Vic Edelbrock Jr. (August 23, 1936 – June 9, 2017)
One of the industry’s premiere visionary professionals, and an icon for high performance, passed away after heading the company that his father founded for over fifty years. He took over the company at 26 years of age when his father died of cancer in 1962. Inheriting the Edelbrock Corporation with 10 employees, annual sales of $450,000, and $200,000 in the bank. Vic Jr., built the business into a multi-million dollar industry with it’s own development department and assembly lines with more than 700 employees working three shifts.
Vic Jr., guided the company in many new and different directions, including product lines that included carburetors, camshaft kits, and other engine accessories. The key to the company’s self-sufficiency was in the foundry that Vic had built from scratch in San Jacinto in 1988. Understanding that controlling the quality of its aluminum castings was critical to the company’s long term success. He often attributed the company’s growth in the 1980s and 1990s to controlling their own destiny by building the foundry. Edelbrock has been inducted in numerous Halls of Fame.

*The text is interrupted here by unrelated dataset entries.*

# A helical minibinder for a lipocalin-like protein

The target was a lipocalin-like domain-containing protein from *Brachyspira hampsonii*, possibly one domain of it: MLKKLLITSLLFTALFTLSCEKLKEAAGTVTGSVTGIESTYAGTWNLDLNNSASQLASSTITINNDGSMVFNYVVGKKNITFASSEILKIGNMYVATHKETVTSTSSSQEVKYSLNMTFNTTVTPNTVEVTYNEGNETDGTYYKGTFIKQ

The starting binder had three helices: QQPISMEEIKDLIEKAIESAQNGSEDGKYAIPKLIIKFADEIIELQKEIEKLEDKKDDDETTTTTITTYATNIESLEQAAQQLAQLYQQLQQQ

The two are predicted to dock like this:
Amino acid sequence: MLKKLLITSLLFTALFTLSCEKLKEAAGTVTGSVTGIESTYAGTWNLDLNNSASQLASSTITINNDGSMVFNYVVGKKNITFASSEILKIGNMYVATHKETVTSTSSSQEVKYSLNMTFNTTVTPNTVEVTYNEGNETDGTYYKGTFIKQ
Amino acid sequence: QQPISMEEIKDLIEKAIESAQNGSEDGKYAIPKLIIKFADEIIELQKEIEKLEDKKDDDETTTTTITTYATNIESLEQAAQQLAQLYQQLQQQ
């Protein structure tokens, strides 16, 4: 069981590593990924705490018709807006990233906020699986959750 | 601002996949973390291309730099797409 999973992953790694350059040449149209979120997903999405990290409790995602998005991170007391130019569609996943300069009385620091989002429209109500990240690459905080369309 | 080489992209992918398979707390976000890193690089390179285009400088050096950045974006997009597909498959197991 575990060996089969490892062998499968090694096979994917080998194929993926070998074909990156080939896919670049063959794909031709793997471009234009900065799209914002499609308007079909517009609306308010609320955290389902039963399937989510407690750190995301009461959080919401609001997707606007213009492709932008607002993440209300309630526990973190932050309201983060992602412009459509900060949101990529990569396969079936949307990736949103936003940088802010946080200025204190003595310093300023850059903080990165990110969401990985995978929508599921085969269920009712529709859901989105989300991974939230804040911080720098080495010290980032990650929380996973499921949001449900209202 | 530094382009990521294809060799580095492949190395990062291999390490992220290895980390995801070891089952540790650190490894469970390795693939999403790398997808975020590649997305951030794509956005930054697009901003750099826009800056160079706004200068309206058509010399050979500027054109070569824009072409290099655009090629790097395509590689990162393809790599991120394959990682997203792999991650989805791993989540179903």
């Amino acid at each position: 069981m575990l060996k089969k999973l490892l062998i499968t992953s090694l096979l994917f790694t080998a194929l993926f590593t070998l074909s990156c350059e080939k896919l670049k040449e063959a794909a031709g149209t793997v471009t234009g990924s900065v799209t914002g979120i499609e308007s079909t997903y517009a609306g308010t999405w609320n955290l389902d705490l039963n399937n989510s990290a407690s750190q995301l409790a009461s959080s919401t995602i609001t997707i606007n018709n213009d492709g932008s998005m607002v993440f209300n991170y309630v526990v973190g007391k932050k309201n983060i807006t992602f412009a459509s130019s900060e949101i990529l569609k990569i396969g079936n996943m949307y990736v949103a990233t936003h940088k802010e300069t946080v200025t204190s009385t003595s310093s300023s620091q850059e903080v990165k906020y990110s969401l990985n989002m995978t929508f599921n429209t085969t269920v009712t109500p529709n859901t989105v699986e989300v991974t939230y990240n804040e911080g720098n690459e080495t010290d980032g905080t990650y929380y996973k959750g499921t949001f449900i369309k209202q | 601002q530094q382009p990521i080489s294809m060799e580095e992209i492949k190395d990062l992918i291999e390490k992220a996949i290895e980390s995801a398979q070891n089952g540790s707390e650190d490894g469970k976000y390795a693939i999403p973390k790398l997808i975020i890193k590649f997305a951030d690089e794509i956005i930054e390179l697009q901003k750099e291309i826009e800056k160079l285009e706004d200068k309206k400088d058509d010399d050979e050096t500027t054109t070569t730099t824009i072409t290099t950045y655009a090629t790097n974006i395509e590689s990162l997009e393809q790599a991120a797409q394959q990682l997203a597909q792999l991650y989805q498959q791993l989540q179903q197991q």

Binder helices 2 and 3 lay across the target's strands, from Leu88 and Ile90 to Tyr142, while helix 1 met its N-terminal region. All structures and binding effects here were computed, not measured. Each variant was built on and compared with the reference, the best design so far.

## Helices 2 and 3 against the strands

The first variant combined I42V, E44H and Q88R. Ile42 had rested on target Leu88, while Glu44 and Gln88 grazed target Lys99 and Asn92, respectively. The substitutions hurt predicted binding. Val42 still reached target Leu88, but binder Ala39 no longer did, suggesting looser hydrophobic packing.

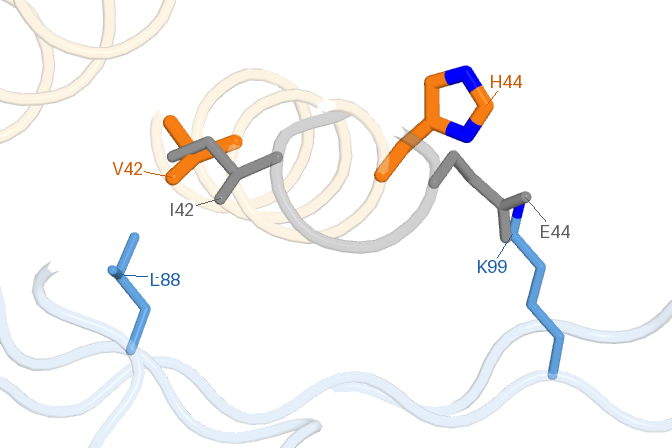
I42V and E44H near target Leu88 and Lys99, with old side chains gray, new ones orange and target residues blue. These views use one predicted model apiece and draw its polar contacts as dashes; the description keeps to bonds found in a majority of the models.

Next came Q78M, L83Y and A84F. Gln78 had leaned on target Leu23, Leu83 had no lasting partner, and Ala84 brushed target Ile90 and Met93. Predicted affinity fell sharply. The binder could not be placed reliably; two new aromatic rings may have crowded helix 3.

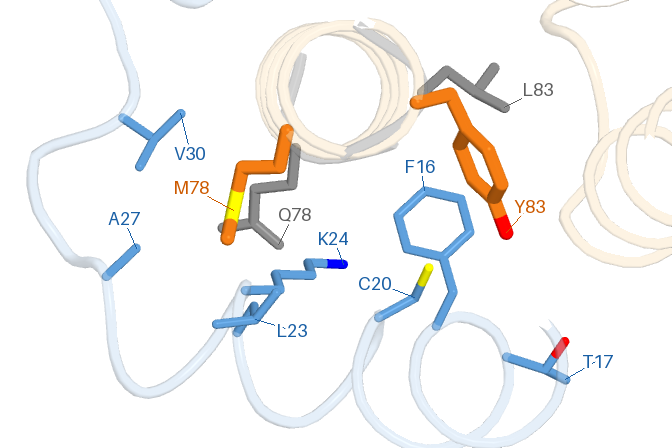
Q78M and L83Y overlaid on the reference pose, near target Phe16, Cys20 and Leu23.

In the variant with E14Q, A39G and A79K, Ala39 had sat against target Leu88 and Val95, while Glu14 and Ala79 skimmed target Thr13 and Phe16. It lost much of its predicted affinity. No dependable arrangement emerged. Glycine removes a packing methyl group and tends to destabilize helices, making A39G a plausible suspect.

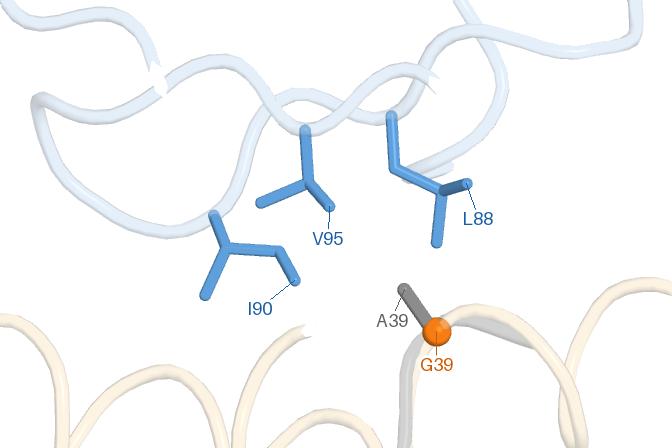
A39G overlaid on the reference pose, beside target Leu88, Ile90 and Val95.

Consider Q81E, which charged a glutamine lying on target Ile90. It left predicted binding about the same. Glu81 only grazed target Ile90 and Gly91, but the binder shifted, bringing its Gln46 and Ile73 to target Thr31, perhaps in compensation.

Steve McDonald. (1961 – 2017)
A member of SEMA’s executive team, McDonald served as the Vice President of Government Affairs for the organization. Presiding over the legislative and regulatory issues for the automotive industry for over 20 years, he was responsible for helping to create the SEMA Action Network (SAN), he helped to draft model state legislation covering a multitude of issues like vehicle titling and registration, exhaust noise, inoperable vehicles, altered heights and nitrous oxide.
Most recently McDonald played a key role in the passage of the federal replica car law and industry efforts to enact the Recognizing the Protection of Motorsports (RPM) Act. He passed away unexpectedly on September 26, 2017, at the relatively young age of 56.